For the story about Tamer, please click here.

"I will be briefed in more detail about my internship soon; however, I know a portion of the internship allows me to trail some of the high-level executives at the FBI, as well as write articles for FBI publications," Nortey said.

He first learned of the FBI internship from William Keyes, president of the Institute for Responsible Citizenship, a program in which Nortey participated last summer. Keyes spoke with the director of the FBI internship program, and Nortey's application was waived. After a background check, security interview and a polygraph test, he was granted the position.

Nortey has received several other significant accolades this year. He was one of three finalists for the Truman Scholar award, marking the first time Baylor has had three finalists in one year. Senior Kenneth Ike was a winner of the Truman Scholarship.

For the story about Ike, please click here.

"The [Truman] honor confirmed that I had been successful in both my academic efforts and community service thus far," Nortey said. "I intend to not just continue excelling, but also to challenge myself to inspire others to do the same, and I will try to seek excellence in every aspect of my life."

On April 28, Nortey learned he had been selected as a Henry L. Robinson Scholar at the annual Phi Beta Kappa spring banquet. The scholarship was established March 17, 1980, in memory of Dr.

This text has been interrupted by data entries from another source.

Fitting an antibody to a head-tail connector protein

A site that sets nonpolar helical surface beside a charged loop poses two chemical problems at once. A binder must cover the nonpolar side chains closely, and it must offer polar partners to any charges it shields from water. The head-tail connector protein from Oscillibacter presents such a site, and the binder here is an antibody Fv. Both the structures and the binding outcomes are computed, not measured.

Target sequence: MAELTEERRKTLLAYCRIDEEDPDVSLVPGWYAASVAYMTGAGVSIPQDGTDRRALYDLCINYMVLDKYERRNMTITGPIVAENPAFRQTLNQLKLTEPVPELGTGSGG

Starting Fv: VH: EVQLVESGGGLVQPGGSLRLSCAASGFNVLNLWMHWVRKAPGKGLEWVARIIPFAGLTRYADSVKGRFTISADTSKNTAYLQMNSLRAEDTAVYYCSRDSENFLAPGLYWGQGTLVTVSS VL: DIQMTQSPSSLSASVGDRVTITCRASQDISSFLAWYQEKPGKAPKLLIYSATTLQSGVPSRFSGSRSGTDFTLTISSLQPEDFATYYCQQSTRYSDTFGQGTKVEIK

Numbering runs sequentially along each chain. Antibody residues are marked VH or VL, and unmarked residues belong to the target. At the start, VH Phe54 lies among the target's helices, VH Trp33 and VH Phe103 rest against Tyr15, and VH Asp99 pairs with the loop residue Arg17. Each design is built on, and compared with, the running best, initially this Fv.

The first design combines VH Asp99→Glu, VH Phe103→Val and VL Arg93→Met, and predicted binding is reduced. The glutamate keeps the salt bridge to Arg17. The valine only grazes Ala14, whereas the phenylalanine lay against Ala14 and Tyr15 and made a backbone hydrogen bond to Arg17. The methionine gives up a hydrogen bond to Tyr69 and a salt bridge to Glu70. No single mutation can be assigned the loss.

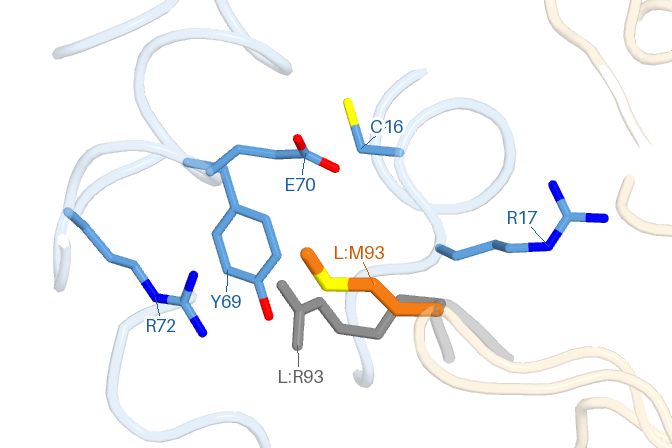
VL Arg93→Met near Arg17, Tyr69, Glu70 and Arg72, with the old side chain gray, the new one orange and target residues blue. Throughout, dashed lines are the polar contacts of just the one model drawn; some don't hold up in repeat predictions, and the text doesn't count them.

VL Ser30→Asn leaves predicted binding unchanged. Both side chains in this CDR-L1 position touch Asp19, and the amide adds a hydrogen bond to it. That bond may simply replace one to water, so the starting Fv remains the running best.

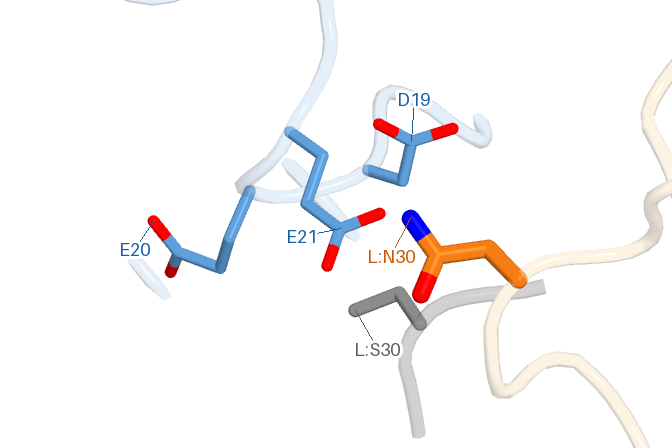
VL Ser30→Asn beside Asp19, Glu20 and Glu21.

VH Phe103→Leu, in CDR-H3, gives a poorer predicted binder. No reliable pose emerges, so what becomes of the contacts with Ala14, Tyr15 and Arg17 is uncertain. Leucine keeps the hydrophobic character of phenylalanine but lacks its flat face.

Henry L. Robinson, professor of French for 28 years at Baylor. Recipients are selected by members of Phi Beta Kappa. "I was quite surprised when I learned I was a Robinson Scholar," Nortey said. "It is an honor to receive a reward that bears this man's name."

The past year has been busy for Nortey, and he has high aspirations for the future. He plans to go to law school and pursue a joint degree in law and public policy with an emphasis on criminal justice. His dream is to clerk for a federal appellate judge in Texas or Washington, D.C., and eventually work for the Department of Justice or the FBI.

"Planning the next decade of my life [a requirement for the FBI internship and Truman award] is something that I never want to do again, but I am grateful for the experience because it allowed me the opportunity to consult with advisers in the fields of my interests, to emulate their successes and to avoid their setbacks," he said.

Nortey attended Coronado High School in El Paso, Texas. He currently serves as Chief Justice of Student Government's Student Court and is a Community Leader at Martin Residence Hall. He has a seat on the Student Development Council, Disciplinary Committee, Honors Council, and is a delegate on Baylor's Model United Nations team.